Work instruction: Across the entries below, work out how many lines contain "pose". Respond with the number and no other text.

:: Data provided

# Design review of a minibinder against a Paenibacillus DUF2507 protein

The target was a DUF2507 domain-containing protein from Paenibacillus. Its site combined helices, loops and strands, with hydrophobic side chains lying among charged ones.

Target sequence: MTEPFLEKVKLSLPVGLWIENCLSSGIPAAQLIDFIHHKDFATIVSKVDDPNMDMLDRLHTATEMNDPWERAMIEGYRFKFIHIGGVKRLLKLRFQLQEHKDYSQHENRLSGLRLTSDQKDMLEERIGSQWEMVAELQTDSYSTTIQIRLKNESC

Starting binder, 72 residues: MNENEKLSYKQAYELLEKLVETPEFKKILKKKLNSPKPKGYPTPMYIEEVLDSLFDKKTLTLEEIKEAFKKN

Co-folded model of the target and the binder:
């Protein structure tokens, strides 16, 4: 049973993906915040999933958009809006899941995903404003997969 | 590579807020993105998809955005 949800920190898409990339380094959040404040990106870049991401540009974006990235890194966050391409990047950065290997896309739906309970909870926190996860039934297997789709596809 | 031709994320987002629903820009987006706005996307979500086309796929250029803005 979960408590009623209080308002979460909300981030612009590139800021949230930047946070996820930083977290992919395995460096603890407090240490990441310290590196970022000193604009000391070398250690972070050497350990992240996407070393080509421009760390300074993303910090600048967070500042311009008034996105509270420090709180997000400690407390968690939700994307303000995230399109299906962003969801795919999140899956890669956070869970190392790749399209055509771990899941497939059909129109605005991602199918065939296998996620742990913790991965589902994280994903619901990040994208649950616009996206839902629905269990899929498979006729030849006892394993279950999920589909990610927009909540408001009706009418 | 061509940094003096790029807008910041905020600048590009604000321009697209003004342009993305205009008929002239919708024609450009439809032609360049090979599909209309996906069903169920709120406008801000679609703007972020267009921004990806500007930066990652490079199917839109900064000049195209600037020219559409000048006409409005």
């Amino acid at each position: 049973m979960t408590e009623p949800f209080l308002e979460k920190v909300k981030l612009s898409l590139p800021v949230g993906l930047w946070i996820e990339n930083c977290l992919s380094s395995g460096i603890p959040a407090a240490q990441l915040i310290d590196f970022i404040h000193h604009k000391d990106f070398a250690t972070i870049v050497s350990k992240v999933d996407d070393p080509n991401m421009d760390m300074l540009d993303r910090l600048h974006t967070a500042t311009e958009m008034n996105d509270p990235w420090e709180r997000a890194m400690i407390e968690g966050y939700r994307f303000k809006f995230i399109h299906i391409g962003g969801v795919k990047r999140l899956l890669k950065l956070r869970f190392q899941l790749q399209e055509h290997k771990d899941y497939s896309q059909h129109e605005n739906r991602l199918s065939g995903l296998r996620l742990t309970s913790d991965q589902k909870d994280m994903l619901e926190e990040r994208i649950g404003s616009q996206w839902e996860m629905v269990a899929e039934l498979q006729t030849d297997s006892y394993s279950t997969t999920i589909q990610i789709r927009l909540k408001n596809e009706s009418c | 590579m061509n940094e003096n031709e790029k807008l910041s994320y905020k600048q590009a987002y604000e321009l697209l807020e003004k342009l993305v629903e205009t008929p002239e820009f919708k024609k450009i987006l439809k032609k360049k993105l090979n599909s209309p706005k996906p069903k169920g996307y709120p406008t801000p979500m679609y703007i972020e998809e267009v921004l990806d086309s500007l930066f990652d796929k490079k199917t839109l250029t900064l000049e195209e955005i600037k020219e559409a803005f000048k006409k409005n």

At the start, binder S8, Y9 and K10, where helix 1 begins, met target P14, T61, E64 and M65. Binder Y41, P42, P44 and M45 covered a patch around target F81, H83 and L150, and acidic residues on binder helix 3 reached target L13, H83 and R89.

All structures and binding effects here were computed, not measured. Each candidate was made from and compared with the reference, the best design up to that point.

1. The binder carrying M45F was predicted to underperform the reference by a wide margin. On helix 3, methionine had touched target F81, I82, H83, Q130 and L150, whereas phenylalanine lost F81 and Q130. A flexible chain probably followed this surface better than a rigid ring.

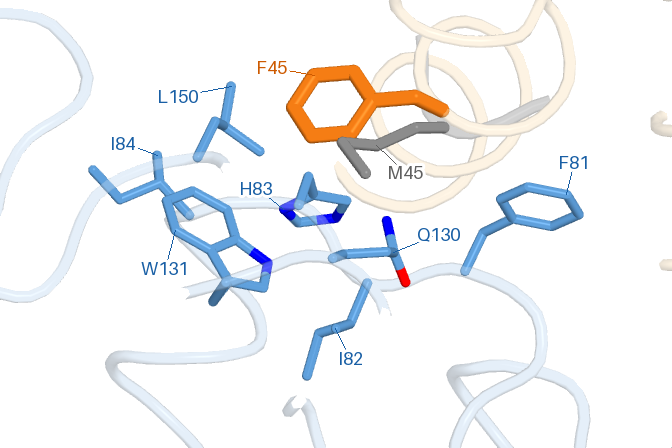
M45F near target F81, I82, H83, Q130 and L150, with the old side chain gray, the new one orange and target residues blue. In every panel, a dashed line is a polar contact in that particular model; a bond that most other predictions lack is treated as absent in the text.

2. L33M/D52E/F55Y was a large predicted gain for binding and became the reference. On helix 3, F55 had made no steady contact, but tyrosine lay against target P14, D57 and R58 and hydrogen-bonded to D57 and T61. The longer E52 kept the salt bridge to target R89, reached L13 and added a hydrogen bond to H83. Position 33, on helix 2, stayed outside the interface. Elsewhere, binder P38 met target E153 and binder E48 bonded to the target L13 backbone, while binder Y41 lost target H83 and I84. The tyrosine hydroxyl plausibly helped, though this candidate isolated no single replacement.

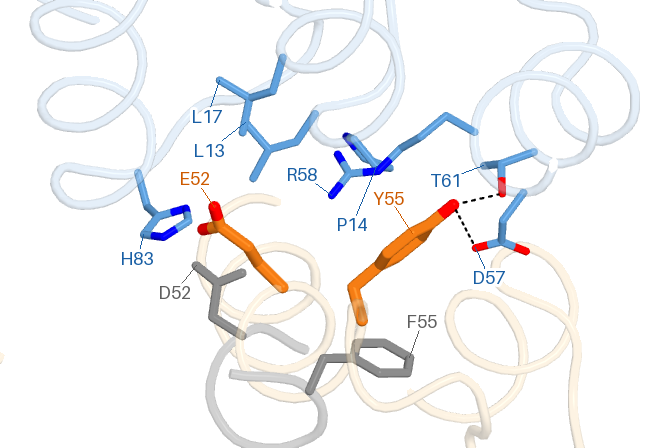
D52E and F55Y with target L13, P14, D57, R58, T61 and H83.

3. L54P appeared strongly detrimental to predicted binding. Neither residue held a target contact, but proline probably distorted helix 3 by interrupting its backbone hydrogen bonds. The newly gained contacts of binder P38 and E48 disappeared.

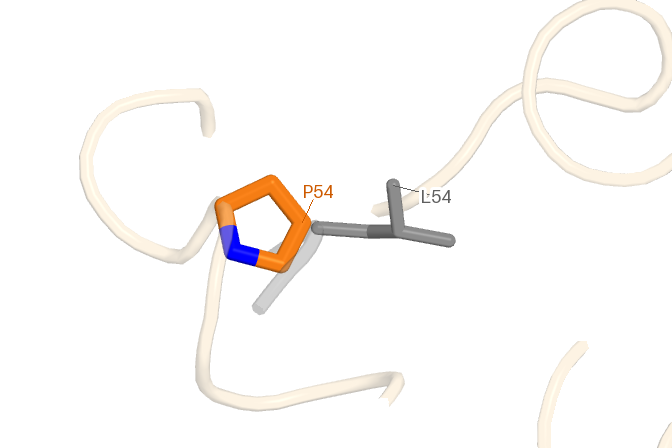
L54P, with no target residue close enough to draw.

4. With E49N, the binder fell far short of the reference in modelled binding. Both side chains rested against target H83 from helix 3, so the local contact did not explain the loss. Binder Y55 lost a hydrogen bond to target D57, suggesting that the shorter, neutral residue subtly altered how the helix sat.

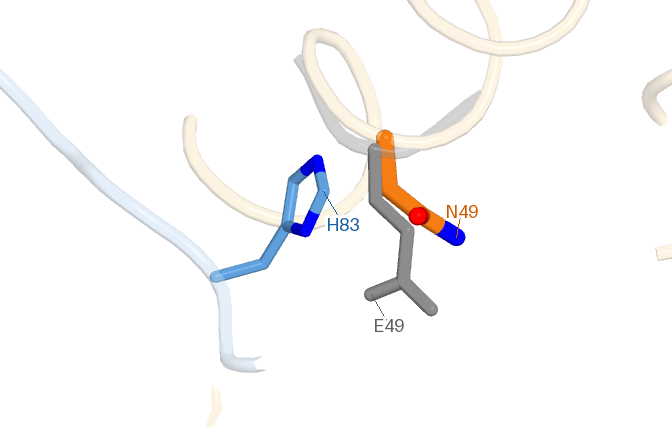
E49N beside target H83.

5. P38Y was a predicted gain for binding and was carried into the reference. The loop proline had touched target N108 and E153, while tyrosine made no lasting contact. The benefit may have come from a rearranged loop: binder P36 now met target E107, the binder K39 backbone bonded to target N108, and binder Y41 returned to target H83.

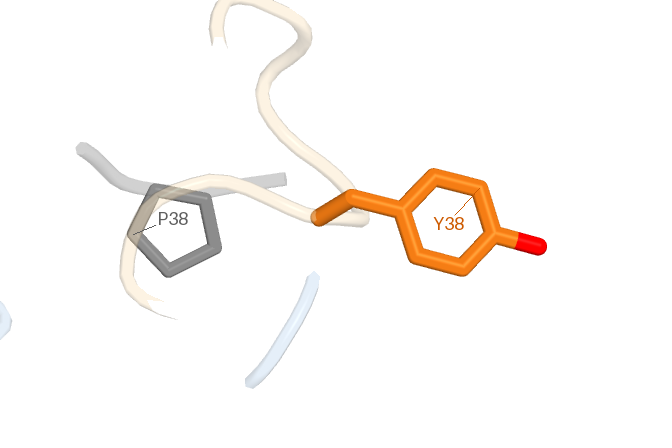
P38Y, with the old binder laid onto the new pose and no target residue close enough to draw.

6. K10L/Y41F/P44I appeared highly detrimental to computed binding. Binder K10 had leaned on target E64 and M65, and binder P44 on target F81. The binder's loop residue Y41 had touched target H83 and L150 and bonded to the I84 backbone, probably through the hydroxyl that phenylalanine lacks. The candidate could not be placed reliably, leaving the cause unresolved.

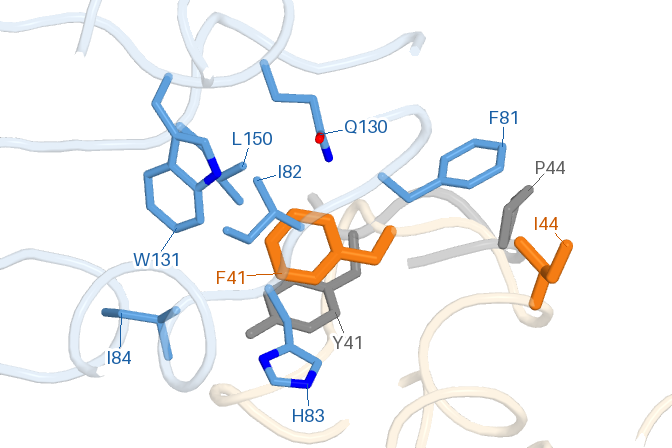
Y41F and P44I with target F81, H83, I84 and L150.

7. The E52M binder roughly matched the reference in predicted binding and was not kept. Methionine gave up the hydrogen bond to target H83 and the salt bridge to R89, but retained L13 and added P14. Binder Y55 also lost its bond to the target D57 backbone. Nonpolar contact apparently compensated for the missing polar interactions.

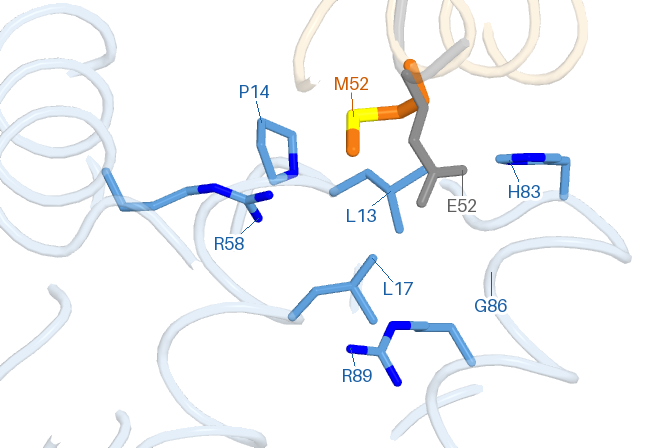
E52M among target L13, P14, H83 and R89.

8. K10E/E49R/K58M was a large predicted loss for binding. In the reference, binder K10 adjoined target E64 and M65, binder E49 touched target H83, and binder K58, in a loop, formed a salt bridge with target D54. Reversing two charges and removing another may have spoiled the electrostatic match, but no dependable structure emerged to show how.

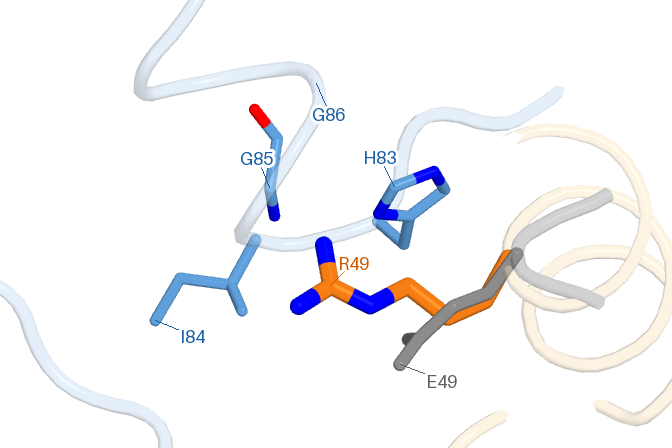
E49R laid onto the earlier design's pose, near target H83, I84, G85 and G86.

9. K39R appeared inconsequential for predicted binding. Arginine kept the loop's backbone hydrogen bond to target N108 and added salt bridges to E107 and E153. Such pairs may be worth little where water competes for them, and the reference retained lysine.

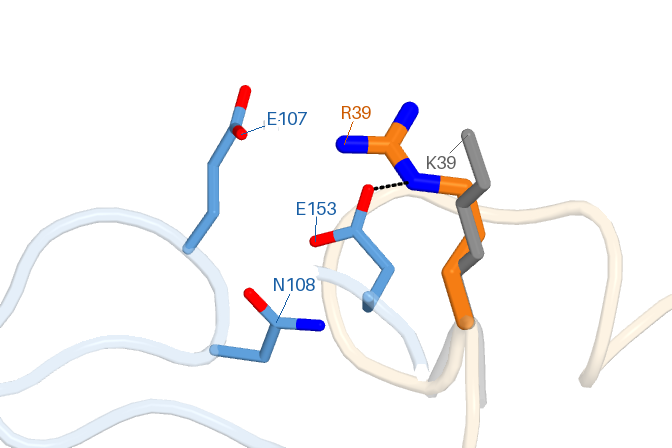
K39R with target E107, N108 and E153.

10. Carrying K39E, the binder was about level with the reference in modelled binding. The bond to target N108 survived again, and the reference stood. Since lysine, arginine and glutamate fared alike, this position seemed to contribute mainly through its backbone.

::::

Output for this exercise: 2